PURPOSE Hypospadias is a developmental anomaly of the penis and urethra that can be steroid mediated. It is characterized by a urethral opening occurring below the normal location at the tip of the penis. The link between loratadine, the active ingredient in a common over-the-counter antihistamine, and hypospadias, the most common congenital abnormality, has been the subject of controversy. We examined the effect of in utero exposure to an over-the-counter loratadine syrup on urethral development, and expression of androgen and estrogen receptors.
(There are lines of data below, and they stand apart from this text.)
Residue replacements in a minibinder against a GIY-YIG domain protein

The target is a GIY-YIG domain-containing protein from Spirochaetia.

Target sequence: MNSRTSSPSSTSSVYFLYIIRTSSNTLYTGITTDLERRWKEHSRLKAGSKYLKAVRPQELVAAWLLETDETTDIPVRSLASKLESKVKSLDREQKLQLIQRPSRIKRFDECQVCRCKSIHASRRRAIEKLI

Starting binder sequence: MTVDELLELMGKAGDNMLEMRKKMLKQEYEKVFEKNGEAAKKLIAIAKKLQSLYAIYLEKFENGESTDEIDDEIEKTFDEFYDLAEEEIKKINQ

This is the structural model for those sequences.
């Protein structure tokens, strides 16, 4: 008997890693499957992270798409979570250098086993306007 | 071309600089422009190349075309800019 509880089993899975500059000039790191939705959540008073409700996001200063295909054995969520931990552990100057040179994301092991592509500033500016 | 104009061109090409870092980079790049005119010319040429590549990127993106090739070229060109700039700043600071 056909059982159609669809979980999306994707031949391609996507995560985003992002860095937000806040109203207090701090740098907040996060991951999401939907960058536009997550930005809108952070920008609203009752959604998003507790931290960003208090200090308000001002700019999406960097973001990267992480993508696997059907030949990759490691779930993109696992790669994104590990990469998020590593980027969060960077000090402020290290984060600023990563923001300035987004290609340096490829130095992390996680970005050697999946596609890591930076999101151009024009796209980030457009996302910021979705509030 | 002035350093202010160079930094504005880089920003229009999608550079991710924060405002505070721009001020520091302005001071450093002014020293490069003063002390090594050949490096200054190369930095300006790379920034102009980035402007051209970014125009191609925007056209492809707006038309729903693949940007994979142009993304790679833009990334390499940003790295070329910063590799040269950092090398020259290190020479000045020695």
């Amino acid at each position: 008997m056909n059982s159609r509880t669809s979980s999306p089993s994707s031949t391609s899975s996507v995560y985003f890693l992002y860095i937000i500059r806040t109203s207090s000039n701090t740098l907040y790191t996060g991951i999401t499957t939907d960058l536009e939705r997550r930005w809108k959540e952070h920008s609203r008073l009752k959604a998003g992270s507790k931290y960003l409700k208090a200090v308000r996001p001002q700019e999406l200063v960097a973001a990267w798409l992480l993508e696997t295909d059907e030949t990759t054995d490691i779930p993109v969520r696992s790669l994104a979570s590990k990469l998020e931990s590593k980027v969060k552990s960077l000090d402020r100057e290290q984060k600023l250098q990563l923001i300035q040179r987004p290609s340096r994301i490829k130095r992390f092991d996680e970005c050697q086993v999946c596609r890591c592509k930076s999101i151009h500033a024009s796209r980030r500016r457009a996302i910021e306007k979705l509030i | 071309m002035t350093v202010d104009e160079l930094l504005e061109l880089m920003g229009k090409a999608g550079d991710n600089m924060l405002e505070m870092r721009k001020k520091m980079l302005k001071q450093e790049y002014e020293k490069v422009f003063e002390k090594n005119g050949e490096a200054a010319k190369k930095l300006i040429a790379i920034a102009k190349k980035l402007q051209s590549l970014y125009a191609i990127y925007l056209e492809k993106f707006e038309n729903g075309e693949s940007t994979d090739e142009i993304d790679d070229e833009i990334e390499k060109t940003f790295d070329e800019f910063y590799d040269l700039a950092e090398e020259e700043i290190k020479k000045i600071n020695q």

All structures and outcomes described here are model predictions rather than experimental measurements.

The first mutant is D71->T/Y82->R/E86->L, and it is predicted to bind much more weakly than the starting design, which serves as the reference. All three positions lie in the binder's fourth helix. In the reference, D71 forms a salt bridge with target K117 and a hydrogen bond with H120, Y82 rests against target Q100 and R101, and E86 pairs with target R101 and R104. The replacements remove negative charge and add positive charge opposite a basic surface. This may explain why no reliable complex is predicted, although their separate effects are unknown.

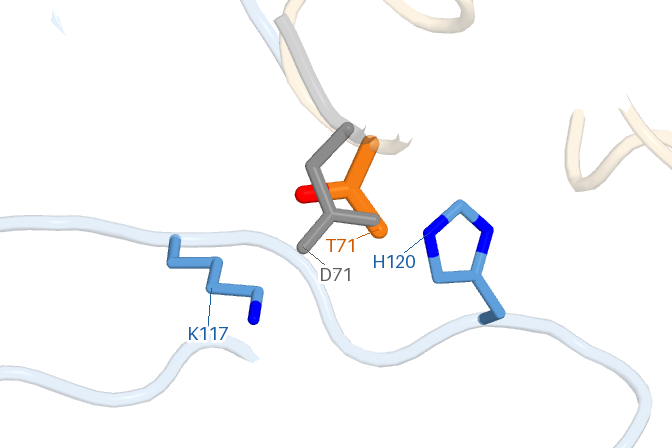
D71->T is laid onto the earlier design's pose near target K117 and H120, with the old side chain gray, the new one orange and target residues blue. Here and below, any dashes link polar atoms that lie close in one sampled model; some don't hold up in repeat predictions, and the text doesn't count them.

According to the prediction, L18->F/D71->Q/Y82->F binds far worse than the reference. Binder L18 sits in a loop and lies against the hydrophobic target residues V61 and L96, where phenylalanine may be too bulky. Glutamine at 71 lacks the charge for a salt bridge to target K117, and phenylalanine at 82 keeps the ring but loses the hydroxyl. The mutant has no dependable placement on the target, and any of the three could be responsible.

MATERIALS AND METHODS We orally gavaged pregnant dams with the equivalent of a daily dose of loratadine syrup, with 3 times that dose or with a corn oil gavage control from GD 12 through GD 17. Using gross and histological assessment and 3D reconstruction, we looked for urethral abnormalities in fetal GTs at E 19. We also used real-time quantitative PCR to characterize the expression levels of steroid receptor mRNA in the GT at E 19, a critical stage for completion of urethral and penile development in this species. RESULTS Loratadine syrup disrupted normal urethral development in the mouse, based on gross morphology and histological assessment, and also disrupted steroid receptor expression, producing an expression profile similar to that resulting from in utero exposure to ethinyl estradiol. CONCLUSIONS In utero exposure to over-the-counter loratadine syrup can result in hypospadias in this model, and creates changes in the steroid receptor mRNA expression profile similar to those elicited by a synthetic estrogen.